PODCAST | Chiara Nicoletti interviews Yoon Sung-hyun, director of the film Time to Hunt.
At the 70th Berlinale, Yoon Sung-hyun brings in Berlinale Special his dystopian thriller about a group of friends trying to find a better future in the worst way possible and being hunted by a mysterious killer as a consequence to their actions. Yoon Sung-hyun explains how despite the film being a mix of genres including a gangster movie, it is essentially a story about a friendship that means family. The director then comments how positive was the Oscar to Parasite in terms of the positive attention that brought to all South Korean cinema.

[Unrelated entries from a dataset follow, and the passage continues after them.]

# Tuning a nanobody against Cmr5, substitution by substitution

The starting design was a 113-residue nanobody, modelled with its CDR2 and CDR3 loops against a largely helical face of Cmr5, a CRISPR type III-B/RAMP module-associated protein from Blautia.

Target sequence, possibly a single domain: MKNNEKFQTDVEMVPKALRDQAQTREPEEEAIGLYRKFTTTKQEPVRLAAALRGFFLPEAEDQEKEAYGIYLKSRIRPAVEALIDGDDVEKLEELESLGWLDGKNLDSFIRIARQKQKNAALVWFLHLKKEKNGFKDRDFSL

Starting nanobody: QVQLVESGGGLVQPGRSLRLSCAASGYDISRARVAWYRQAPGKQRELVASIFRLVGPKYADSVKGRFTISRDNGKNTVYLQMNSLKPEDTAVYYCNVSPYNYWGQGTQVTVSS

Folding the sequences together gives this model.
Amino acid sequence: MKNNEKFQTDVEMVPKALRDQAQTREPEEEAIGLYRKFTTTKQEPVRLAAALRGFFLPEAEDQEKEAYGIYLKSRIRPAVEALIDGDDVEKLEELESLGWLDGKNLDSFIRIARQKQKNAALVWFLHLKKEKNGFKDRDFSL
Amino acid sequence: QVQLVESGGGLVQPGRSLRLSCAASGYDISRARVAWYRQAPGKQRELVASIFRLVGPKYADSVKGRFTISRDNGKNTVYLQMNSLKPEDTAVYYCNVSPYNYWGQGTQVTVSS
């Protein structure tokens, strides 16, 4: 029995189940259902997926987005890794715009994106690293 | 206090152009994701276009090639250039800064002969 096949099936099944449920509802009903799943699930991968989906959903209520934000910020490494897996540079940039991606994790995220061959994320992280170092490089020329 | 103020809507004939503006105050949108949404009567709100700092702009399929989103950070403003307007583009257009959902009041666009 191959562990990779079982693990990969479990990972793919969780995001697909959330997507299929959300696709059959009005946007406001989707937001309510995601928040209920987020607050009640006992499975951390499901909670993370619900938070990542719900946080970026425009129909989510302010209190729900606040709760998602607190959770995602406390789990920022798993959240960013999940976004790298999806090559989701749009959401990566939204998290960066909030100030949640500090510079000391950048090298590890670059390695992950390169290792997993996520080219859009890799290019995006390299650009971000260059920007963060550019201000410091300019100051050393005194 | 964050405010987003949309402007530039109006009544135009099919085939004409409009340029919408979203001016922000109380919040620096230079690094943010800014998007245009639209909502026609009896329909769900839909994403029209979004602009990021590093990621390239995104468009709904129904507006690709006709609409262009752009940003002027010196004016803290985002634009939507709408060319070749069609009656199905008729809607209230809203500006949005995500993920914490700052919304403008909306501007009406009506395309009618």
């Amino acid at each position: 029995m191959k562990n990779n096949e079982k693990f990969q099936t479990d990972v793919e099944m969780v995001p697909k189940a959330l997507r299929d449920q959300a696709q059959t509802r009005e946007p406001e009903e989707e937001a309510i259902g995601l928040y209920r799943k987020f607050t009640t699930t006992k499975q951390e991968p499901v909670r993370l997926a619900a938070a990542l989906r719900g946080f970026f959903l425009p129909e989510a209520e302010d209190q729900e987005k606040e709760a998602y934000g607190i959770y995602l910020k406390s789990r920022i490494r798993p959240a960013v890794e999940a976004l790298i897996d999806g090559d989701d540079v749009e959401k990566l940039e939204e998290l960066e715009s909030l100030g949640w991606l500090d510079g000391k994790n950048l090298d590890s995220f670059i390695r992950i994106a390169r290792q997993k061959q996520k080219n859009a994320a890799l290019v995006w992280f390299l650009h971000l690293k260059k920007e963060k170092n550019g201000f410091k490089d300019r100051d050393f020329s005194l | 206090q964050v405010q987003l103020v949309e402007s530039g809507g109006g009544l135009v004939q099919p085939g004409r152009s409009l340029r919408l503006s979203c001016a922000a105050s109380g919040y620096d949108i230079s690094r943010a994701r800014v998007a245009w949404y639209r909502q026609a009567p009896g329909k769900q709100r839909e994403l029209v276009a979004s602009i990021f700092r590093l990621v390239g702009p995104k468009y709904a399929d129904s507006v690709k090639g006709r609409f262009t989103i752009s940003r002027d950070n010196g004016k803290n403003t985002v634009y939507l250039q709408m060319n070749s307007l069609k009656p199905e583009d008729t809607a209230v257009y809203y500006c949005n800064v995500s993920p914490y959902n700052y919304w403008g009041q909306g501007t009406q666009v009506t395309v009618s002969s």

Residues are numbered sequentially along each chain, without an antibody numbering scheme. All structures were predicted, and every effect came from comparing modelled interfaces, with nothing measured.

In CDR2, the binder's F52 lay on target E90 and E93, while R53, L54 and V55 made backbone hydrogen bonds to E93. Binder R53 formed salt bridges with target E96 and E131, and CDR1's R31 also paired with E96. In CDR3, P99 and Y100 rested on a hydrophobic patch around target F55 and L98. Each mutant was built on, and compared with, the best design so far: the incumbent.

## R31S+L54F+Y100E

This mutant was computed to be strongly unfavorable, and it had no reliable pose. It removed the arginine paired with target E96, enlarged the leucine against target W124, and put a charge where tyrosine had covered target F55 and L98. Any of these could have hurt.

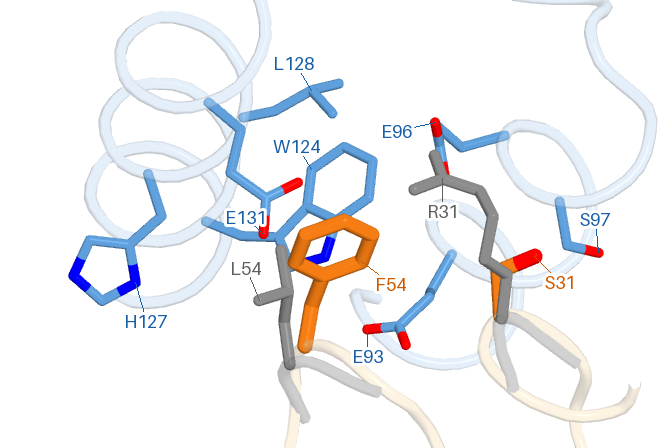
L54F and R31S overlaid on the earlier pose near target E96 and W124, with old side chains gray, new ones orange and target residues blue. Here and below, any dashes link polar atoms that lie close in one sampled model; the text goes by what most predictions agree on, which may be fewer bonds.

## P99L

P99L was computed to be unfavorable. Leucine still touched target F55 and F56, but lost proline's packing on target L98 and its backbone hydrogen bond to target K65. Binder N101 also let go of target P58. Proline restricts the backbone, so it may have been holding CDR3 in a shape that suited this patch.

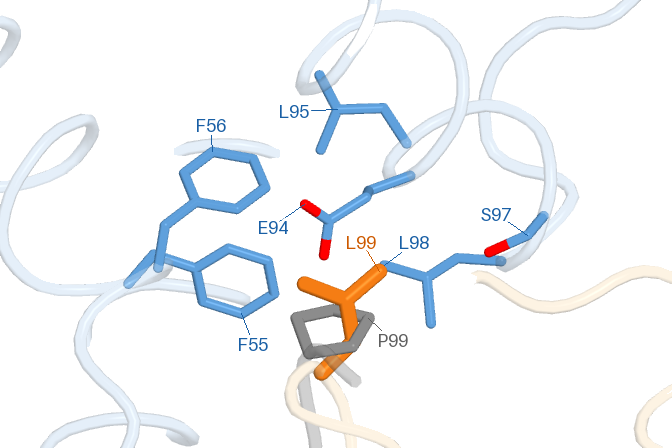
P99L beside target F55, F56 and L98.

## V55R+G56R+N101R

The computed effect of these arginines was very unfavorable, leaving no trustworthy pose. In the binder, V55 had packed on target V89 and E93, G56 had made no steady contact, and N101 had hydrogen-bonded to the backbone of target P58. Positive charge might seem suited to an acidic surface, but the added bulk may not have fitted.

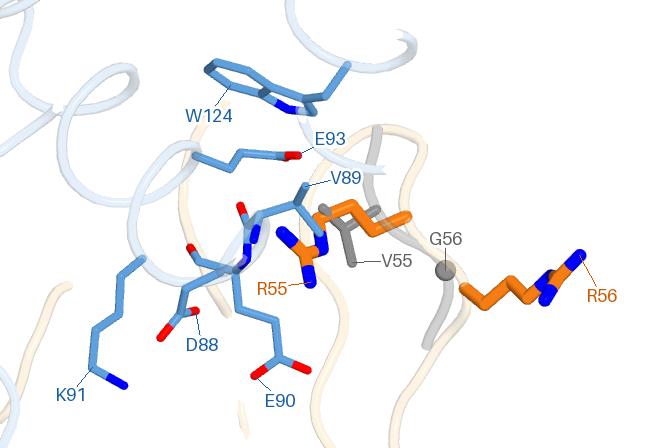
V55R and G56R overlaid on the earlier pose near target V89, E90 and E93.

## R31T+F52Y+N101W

Time to Hunt: When Jun-seok is picked up by his buddies Ki-hoon and Jang-ho after three years in prison, it takes him a while to understand how much South Korea has changed following the recent financial crisis. The glittering world of consumerism that he left behind has turned into a dark, post-capitalist desert, in which young men don’t really make any plans for the future anymore. The won is now worthless anything, and the cash loot from their last heist has disappeared into thin air. However, Jun-seok has brought a dream with him from his time in prison that he is determined to hold onto: he longs to escape with his friends to Hawaii, to the warmth and the turquoise sea, to start a new life there. To this end he persuades them to join forces for a risky raid on a casino. The trio has nothing to lose. The robbery succeeds. But what they didn’t expect was that it would incur the wrath of infinitely more powerful criminals. A chase through this dystopian world ensues. In Sa-nyang-eui-si-gan, Yoon Sung-hyun successfully transposes the classic thriller genre into the near future, at the same time delivering a powerful visual reckoning with the social realities of present-day South Korea.